Stored data entries
- Opening Delimiter -

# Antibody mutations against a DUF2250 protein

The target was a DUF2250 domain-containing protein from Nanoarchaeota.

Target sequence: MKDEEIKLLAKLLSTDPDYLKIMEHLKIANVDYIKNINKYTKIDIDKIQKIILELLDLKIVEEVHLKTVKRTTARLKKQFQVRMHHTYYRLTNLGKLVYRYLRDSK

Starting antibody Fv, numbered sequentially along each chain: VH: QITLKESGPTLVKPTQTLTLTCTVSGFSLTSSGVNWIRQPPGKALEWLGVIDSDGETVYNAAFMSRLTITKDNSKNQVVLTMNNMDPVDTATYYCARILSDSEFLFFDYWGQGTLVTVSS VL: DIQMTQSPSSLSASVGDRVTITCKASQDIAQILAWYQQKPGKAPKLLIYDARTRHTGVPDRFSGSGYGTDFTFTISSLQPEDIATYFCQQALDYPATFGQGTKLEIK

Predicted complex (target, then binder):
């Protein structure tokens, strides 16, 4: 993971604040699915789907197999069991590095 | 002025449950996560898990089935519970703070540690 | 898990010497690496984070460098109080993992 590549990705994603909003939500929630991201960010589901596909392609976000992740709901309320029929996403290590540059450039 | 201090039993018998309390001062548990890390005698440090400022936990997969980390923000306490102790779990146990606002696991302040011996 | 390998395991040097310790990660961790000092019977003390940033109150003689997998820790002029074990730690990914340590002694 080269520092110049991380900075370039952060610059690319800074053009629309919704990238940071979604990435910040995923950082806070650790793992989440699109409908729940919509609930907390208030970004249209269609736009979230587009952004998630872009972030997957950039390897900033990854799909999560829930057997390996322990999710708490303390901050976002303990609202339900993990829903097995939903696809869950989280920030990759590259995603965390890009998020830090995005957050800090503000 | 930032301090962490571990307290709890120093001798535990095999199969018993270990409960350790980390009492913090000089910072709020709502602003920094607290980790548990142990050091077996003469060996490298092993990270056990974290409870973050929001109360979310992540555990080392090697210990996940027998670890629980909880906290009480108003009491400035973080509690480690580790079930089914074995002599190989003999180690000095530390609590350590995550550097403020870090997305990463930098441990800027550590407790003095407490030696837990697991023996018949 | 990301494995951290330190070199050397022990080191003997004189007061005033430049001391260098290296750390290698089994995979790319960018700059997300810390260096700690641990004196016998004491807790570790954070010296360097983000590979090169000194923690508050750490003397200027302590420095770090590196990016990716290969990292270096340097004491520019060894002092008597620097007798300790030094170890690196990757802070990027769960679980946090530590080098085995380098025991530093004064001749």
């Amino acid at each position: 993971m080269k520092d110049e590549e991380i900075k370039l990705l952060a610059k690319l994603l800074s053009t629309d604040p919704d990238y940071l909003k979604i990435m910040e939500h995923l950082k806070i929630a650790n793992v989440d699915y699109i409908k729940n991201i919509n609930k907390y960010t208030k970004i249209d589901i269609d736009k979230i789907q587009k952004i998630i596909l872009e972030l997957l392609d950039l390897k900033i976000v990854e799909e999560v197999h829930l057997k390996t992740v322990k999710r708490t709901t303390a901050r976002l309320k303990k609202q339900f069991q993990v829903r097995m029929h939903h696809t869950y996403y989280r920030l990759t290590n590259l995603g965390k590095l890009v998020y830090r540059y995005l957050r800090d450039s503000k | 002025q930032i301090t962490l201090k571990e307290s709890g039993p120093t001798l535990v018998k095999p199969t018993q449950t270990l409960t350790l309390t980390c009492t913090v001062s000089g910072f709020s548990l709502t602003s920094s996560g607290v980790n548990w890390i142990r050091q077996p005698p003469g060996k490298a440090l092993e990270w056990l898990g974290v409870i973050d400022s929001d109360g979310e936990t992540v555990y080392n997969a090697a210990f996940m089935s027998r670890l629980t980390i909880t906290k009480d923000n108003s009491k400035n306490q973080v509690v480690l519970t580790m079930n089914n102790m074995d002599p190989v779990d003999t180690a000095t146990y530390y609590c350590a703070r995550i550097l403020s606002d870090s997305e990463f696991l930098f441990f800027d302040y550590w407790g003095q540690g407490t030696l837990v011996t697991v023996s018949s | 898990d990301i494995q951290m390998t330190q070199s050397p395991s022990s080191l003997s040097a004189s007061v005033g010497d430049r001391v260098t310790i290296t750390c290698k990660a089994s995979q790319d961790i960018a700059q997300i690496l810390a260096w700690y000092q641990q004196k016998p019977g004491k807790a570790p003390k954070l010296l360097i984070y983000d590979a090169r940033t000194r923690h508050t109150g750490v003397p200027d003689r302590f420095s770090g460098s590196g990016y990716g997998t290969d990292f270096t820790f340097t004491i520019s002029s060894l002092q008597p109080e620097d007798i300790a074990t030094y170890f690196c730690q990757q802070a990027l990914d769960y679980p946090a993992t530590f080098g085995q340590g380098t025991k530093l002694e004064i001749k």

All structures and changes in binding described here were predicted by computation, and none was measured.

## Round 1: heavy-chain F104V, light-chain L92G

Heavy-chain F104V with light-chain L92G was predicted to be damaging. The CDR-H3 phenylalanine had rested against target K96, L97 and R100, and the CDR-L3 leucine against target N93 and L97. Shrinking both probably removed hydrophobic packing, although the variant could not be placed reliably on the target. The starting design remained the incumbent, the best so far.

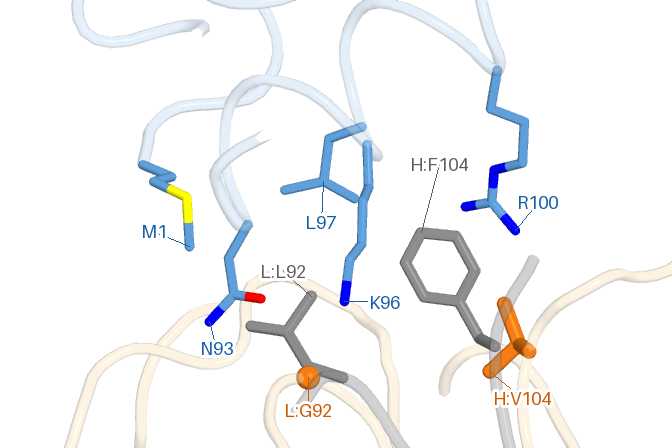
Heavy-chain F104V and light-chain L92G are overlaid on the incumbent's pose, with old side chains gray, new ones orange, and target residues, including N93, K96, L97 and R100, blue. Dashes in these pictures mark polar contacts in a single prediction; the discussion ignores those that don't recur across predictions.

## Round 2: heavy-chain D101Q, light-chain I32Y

- Closing Delimiter -

**BRIEF:**
Only one stretch of the records above is wanted: the lines between the one holding "Starting antibody Fv, numbered" and the one holding "Predicted complex (target, then", inclusive, reproduced exactly.

**SOLUTION:**
Starting antibody Fv, numbered sequentially along each chain: VH: QITLKESGPTLVKPTQTLTLTCTVSGFSLTSSGVNWIRQPPGKALEWLGVIDSDGETVYNAAFMSRLTITKDNSKNQVVLTMNNMDPVDTATYYCARILSDSEFLFFDYWGQGTLVTVSS VL: DIQMTQSPSSLSASVGDRVTITCKASQDIAQILAWYQQKPGKAPKLLIYDARTRHTGVPDRFSGSGYGTDFTFTISSLQPEDIATYFCQQALDYPATFGQGTKLEIK

Predicted complex (target, then binder):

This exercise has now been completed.